Con il tono distaccato e inafferrabile che da sempre accompagna le storie delle sue giovani protagoniste, Sofia Coppola incornicia in un perimetro ovattato, fatto di moquette, frullati e tende, la vita sentimentale di una vergine alle prese con le montagne russe del primo amore. Lascia che a scandire la prima parte di Priscilla si susseguano gli incontri fra la quattordicenne esule in Europa e il divo, col risultato di farli contare anche a noi sulle dita della mano come questa adolescente -ogni adolescente- chiesta in appuntamento, perché segnino indelebili la memoria di lei, la facciano sospirare nell’attesa del successivo e la conducano infine alla magione di Graceland, di nuovo straniera ma come Alice a Oz, e donna in divenire.

Qui, libera dallo sguardo del padre, è soggetta a quelli degli uomini che ne prendono il posto: non solo Presley, ma il clan di accoliti che lo replicano in stile e mimica, giudicano a distanza fisica e di genere la resa di ogni vestito indossato, decidono per lei, che si scopre via via destinata a “stare lì a tenere caldo il focolare”, cosa mettere e come truccarsi. Il rapporto tossico, con la sua immancabile ambivalenza, si fa di divertimenti notturni al luna park, fra autoscontro e zucchero filato, e droghe per rimanere sveglia l’indomani sui banchi di scuola, nell’anno che precede il diploma; corridoi e stanze in cui si aggira sola; una camera da letto in cui il sesso le è a lungo negato, in imprevisto contrasto ai decisi “vai in camera” con cui la accoglie Elvis, e rimpiazzato da caste sessioni di foto in pigiama e viaggi psichedelici.

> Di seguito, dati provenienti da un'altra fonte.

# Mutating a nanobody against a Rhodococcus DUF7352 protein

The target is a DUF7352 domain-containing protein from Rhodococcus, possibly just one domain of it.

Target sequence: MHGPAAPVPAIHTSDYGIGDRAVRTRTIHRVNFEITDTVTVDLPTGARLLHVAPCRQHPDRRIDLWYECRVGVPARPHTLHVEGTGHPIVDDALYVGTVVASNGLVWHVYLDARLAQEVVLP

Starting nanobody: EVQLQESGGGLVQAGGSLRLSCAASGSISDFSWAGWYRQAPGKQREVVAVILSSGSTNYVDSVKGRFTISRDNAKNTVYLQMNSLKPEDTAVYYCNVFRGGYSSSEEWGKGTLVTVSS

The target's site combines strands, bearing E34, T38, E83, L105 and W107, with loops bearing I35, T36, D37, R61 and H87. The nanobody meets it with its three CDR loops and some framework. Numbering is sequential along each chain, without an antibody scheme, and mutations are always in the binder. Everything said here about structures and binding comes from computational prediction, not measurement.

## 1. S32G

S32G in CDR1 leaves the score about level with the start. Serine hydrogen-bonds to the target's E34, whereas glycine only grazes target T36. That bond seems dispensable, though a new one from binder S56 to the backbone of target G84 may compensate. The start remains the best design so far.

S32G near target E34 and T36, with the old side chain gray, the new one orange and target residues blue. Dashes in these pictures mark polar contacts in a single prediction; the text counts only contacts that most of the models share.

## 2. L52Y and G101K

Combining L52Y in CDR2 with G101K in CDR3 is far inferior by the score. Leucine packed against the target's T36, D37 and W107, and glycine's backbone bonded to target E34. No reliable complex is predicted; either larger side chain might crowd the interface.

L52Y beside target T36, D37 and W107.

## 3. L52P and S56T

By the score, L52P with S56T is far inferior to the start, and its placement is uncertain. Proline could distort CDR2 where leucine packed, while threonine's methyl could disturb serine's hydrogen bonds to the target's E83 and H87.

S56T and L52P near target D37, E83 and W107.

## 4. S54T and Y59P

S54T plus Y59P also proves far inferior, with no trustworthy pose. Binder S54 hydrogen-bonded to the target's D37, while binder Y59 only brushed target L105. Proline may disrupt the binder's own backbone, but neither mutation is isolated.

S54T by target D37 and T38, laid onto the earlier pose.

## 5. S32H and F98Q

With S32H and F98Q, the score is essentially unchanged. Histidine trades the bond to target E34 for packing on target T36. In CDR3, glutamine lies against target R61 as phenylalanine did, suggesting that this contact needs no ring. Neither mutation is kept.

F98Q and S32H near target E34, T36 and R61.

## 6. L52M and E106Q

Non c’è uomo che non voglia al contempo mantenerla bambina e imporle la giusta evoluzione verso la maturità: modi per controllarla, ai quali, in modalità sconosciute alla sua storia e ai suoi modelli, oltre che a sé stessa, scopre di non potere che opporsi come individuo prima ancora che come moglie. Alla conquista, mai tanto sinonimo di conoscenza, di sé e di un’autonomia oculatamente sottratta.

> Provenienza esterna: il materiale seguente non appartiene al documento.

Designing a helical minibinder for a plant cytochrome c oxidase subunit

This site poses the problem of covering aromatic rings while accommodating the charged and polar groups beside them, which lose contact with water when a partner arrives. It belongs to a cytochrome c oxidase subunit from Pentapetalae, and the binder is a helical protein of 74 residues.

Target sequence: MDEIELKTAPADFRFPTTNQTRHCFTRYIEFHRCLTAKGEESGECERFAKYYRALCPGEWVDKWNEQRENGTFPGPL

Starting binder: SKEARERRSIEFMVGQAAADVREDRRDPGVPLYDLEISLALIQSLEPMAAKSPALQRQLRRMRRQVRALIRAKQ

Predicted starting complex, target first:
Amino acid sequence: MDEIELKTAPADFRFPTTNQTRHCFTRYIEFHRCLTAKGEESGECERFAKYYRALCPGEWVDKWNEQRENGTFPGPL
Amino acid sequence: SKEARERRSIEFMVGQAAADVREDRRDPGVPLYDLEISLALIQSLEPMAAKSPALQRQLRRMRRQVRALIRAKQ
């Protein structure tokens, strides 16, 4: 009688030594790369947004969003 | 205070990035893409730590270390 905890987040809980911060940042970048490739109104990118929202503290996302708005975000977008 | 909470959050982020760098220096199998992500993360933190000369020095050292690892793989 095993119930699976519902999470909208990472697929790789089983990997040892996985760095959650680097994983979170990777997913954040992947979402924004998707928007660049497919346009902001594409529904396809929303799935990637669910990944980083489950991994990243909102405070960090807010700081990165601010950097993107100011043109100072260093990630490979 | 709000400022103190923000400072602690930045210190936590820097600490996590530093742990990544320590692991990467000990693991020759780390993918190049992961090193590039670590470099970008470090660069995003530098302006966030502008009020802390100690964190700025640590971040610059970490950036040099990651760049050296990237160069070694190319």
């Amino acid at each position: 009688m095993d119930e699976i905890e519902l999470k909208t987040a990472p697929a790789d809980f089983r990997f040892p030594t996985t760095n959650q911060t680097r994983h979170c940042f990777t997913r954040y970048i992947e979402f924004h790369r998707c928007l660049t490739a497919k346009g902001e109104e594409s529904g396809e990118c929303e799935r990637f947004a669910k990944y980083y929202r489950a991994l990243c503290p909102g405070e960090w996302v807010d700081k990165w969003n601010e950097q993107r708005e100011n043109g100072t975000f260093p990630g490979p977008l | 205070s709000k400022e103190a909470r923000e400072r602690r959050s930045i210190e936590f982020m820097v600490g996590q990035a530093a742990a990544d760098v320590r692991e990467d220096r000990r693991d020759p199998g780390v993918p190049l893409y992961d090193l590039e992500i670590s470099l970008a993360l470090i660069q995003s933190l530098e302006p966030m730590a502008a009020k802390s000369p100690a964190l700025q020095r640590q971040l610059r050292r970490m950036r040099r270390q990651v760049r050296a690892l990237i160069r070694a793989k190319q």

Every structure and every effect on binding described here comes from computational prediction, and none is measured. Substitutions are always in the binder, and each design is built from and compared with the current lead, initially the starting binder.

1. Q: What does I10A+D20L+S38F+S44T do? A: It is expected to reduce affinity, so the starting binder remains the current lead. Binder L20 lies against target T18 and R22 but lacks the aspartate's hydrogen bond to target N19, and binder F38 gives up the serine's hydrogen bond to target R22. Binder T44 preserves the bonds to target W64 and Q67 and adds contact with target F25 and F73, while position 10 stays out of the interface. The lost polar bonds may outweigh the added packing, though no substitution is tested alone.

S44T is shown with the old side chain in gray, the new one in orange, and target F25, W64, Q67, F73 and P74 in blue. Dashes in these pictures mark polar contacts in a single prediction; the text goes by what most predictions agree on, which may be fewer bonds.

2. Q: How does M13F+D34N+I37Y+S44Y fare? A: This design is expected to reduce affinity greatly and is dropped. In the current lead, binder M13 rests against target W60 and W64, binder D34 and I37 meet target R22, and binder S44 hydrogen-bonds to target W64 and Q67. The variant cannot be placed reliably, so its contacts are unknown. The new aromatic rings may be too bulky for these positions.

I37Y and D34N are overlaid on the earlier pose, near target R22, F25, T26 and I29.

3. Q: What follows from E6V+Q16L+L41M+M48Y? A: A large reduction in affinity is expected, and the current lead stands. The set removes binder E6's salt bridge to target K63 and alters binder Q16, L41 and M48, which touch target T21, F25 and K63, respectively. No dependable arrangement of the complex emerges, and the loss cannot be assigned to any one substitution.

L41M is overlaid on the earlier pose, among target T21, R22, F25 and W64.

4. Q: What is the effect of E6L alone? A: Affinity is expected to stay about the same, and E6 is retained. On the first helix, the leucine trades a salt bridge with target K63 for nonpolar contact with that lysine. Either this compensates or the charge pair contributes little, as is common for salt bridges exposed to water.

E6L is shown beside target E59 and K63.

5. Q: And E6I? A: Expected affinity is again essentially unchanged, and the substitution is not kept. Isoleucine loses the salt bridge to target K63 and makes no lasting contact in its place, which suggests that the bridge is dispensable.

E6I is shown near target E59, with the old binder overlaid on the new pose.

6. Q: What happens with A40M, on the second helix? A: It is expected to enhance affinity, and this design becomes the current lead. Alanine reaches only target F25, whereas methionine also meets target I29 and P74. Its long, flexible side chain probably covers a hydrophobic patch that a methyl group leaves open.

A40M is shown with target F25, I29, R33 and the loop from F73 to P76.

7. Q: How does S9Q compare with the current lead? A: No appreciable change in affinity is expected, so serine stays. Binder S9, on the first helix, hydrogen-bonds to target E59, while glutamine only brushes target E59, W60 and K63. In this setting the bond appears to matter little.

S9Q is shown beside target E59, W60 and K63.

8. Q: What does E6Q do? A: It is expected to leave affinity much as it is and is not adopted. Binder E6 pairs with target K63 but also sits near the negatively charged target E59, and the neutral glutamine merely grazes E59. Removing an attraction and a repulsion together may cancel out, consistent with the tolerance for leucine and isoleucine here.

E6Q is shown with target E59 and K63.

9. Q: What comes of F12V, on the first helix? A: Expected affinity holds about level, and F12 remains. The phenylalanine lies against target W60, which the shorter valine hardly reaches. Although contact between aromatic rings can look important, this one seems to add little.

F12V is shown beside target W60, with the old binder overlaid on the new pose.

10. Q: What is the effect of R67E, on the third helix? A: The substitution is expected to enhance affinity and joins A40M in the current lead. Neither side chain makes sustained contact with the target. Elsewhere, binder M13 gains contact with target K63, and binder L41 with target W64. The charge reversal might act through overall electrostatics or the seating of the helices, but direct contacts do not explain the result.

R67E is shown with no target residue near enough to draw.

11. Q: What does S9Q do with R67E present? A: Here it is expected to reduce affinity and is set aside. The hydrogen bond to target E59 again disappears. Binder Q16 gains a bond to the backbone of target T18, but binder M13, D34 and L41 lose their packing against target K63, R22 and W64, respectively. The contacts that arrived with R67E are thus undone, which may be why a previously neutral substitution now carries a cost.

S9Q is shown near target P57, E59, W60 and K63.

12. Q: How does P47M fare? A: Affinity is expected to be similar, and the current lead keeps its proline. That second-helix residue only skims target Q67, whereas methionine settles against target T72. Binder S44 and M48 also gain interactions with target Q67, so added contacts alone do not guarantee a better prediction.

Se favola fu, rimase non realizzata. Ma tra i quattordici e i trent’anni Priscilla Presley smise di camminare sulle uova di un rapporto ferocemente impari, passò dal convinto “ha bisogno di me” al consapevole “voglio una vita mia!”, e divenne chi era davvero. Un dramma interiore che per Sofia Coppola non necessitava di volumi alti, lei sempre leggera e imprendibile, a dispetto del contesto musicale fragoroso per eccellenza in cui ebbe luogo, del quale in Priscilla, non a caso, non si sente alcuna eco.